• [Requirement]
Output, without alteration, the first line of the entries and each line after it, stopping with the line that contains "How do you grip".

[Extracted records]
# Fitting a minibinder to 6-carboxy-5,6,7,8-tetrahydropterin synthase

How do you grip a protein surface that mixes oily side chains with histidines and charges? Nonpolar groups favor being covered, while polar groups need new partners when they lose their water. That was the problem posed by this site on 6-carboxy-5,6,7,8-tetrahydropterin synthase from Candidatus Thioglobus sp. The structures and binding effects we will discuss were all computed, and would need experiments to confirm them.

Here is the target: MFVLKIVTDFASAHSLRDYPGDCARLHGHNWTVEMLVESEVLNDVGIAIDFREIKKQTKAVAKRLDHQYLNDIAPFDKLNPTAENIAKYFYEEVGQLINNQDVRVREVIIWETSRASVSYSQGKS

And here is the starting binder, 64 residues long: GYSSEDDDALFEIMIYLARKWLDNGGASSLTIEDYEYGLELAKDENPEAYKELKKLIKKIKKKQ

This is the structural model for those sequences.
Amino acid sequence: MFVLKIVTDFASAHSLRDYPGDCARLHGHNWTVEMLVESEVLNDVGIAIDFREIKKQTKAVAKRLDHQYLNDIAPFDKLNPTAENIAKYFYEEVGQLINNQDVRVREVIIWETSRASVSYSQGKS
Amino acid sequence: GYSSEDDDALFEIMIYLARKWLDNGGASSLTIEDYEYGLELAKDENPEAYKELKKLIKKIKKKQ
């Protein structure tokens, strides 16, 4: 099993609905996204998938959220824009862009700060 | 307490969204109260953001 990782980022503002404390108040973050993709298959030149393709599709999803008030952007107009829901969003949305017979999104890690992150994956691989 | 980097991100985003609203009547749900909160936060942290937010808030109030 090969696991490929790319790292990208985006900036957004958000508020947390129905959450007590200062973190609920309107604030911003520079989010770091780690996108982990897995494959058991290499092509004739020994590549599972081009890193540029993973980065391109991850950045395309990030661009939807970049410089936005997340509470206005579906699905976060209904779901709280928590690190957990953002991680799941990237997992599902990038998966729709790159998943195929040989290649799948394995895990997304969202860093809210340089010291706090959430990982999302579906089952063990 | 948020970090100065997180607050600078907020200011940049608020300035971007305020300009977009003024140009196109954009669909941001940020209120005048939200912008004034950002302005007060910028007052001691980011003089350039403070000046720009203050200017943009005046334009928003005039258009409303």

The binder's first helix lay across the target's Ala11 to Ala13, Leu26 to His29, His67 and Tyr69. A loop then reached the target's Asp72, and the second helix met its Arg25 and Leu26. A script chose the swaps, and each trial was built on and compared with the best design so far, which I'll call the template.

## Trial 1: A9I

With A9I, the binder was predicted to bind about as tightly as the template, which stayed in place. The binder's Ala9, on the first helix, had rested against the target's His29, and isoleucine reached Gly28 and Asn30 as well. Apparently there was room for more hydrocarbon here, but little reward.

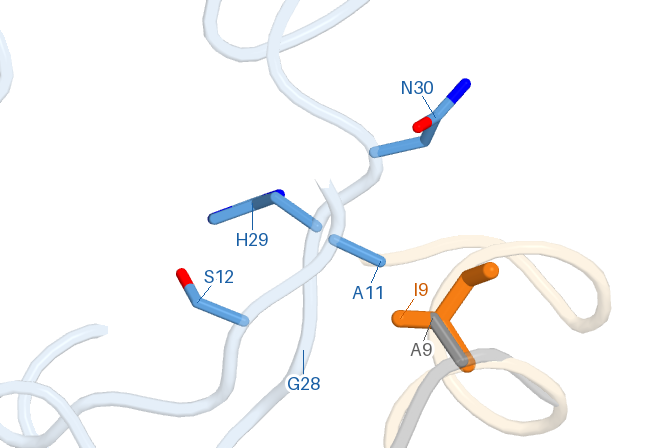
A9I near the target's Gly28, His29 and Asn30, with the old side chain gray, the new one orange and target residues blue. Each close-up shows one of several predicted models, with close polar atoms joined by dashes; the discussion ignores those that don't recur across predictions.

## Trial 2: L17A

• [Task solution]
# Fitting a minibinder to 6-carboxy-5,6,7,8-tetrahydropterin synthase

How do you grip a protein surface that mixes oily side chains with histidines and charges? Nonpolar groups favor being covered, while polar groups need new partners when they lose their water. That was the problem posed by this site on 6-carboxy-5,6,7,8-tetrahydropterin synthase from Candidatus Thioglobus sp. The structures and binding effects we will discuss were all computed, and would need experiments to confirm them.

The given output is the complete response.